-----Original Message----- From: CentOS [mailto:centos-bounces@centos.org] On Behalf Of Richard Sent: Tuesday, January 31, 2017 10:49 PM To: CentOS mailing list Subject: Re: [CentOS] time zone
Date: Tuesday, January 31, 2017 21:38:35 -0500 From: TE Dukes tdukes@palmettoshopper.com
There have been no changes to the php.ini. Not sure how to output phpinfo to a text file for posting.

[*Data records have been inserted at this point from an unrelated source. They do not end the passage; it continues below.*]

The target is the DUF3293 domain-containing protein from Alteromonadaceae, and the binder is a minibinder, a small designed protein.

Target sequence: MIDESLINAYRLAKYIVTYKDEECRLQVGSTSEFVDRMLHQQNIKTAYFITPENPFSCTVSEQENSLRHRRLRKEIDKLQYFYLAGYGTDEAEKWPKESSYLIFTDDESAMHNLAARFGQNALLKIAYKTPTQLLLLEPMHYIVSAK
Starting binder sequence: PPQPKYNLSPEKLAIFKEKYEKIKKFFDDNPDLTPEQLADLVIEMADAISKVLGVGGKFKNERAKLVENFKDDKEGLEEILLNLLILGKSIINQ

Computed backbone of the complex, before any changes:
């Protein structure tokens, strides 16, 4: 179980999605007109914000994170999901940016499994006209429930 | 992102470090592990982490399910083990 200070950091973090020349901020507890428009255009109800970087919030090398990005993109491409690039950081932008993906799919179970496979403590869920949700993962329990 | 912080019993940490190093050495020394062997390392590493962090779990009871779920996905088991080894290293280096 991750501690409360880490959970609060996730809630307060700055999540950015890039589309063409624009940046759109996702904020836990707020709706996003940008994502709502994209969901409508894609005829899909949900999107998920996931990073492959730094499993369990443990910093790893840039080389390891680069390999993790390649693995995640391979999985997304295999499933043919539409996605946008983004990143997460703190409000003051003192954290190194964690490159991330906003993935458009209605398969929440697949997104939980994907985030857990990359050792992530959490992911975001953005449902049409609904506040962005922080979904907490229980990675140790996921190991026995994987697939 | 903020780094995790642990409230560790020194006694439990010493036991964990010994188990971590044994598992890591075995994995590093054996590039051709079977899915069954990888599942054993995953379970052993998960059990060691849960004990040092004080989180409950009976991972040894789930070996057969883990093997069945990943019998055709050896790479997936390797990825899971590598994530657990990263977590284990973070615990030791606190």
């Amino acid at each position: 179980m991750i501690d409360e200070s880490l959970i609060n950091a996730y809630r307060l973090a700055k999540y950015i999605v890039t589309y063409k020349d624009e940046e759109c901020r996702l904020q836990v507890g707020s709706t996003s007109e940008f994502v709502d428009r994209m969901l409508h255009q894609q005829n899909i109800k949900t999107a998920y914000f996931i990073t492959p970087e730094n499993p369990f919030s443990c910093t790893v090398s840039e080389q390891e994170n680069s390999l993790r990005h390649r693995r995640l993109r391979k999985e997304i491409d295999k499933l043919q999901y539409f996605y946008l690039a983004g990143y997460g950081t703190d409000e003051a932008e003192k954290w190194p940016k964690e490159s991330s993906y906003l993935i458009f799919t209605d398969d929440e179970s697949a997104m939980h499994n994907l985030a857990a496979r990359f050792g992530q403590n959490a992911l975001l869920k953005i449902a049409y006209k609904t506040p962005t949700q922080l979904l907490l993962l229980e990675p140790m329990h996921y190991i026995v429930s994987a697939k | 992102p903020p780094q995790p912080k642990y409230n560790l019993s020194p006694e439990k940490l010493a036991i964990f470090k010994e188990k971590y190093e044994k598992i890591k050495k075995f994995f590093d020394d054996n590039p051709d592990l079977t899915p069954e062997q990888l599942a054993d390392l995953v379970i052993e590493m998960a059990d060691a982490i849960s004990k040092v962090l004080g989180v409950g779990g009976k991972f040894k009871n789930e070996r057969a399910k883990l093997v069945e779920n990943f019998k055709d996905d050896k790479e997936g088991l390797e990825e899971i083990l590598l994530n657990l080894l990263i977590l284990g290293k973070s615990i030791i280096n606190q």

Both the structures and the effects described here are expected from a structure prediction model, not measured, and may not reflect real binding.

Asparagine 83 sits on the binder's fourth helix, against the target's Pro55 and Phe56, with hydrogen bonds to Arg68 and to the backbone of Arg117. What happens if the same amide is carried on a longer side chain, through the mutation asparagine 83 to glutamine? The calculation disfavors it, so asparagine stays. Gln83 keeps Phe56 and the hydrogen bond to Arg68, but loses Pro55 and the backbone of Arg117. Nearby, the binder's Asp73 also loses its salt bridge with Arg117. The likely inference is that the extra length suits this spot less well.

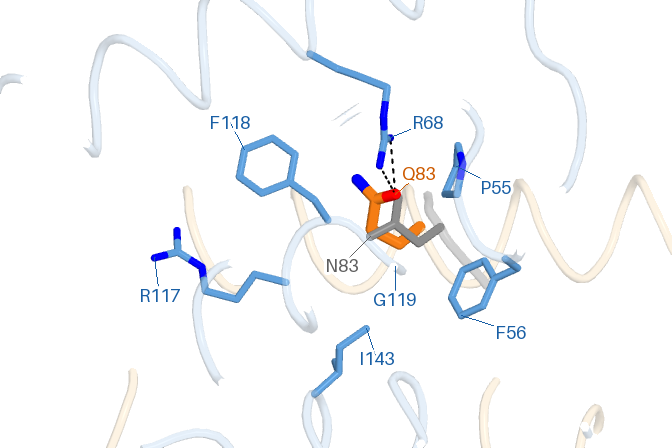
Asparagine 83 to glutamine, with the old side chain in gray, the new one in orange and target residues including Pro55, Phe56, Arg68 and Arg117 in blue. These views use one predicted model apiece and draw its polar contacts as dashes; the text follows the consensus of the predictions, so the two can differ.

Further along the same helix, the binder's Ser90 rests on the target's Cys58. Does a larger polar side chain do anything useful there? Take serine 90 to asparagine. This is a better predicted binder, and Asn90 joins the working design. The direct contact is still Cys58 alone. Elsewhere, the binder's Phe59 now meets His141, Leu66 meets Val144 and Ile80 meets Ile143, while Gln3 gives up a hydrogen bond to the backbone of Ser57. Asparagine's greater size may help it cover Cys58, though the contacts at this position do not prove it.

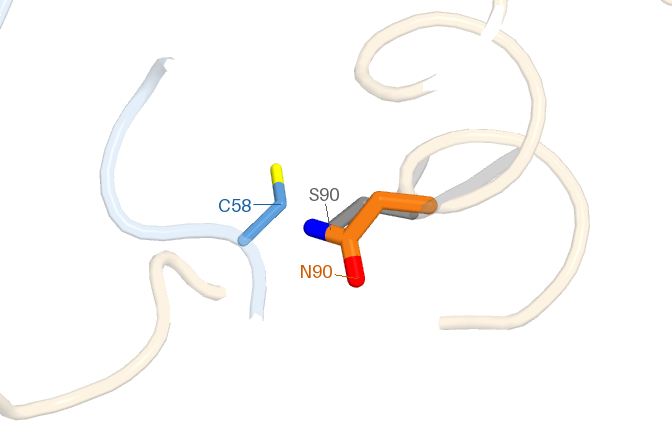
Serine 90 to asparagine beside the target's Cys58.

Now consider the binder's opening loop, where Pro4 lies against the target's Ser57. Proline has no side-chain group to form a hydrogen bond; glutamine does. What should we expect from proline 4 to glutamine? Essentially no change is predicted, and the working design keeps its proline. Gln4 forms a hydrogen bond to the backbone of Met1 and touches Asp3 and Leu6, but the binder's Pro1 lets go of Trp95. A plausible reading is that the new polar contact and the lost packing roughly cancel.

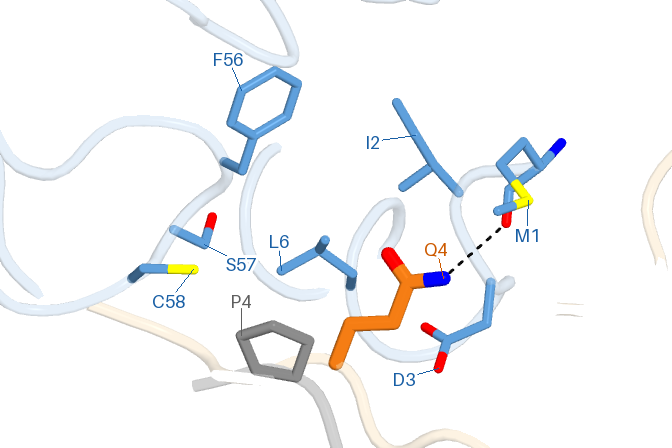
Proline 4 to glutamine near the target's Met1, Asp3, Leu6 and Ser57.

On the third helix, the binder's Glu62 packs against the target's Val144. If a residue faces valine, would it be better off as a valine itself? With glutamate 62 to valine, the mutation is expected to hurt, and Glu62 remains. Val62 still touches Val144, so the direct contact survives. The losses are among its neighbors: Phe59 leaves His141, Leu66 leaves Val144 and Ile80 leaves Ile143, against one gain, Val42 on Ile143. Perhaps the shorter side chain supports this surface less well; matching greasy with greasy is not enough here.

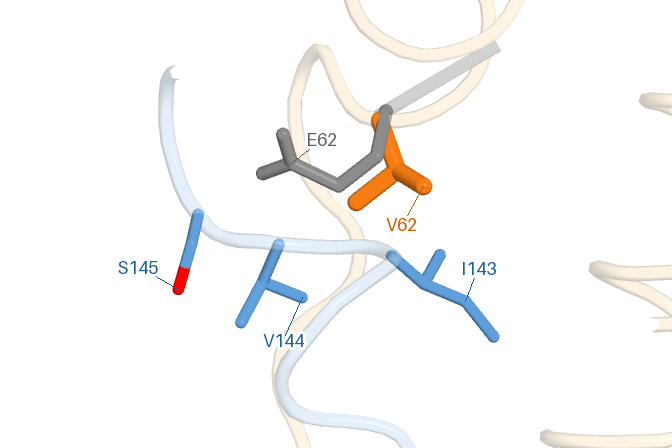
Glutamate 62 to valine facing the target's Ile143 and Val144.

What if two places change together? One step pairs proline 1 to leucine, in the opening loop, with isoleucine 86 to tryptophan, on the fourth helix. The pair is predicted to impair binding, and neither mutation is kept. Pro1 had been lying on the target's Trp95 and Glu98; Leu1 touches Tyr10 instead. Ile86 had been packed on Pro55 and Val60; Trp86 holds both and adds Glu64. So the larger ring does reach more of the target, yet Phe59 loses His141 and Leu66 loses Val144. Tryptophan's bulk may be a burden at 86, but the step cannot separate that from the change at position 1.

System Linux ts130.palmettodomains.com 3.10.0-514.6.1.el7.x86_64 #1 SMP Wed Jan 18 13:06:36 UTC 2017 x86_64 Build Date Nov 6 2016 00:30:05 Server API Apache 2.0 Handler Virtual Directory Support disabled Configuration File (php.ini) Path /etc Loaded Configuration File /etc/php.ini
date
Warning: phpinfo(): It is not safe to rely on the system's timezone settings. You are *required* to use the date.timezone setting or the date_default_timezone_set() function. In case you used any of those methods and you are still getting this warning, you most likely misspelled the timezone identifier. We selected the timezone 'UTC' for now, but please set date.timezone to select your timezone. in /var/www/html/phpinfo.php on line 4 date/time support enabled "Olson" Timezone Database Version 0.system Timezone Database internal Default timezone UTC
It is using UTC as the default time zone.
This could possibly be a bug in zoneminder. Not sure. Odd that after almost a week, this happens.
I have posted in their forum.
The phpinfo() output has nothing to do with zoneminder, it's directly reporting the php configuration being used by apache.
Where is the php.ini that showed the America/New_York value? What is the last modified date/time on that file, compared to the last [re]start of
the
httpd on that machine?
/etc/php.ini
When I started getting the errors logging in, I checked the value. The value hadn't changed. The date on the file is going to be invalid since I 'messed' with it _AFTER_ getting the error as well as restarting httpd numerous times since then.
I restarted httpd around 11:43 when I modified /etc/httpd/conf.d/phpMyAdmin.conf so I could access phpmyadmin remotely and renamed the alias for it. When I got finished I changed at access portion back and restarted again.
The "date.timezone" value can be set within a php script, and that may be relevant to zoneminder, but the phpinfo() function is getting the system- level settings -- which come from the php.ini that is being loaded.
It is possible that you have .ini files in /etc/php.d. I doubt that they
would be
overriding the php.ini's TZ setting, but you should check.
I did a locate php.ini and only found one.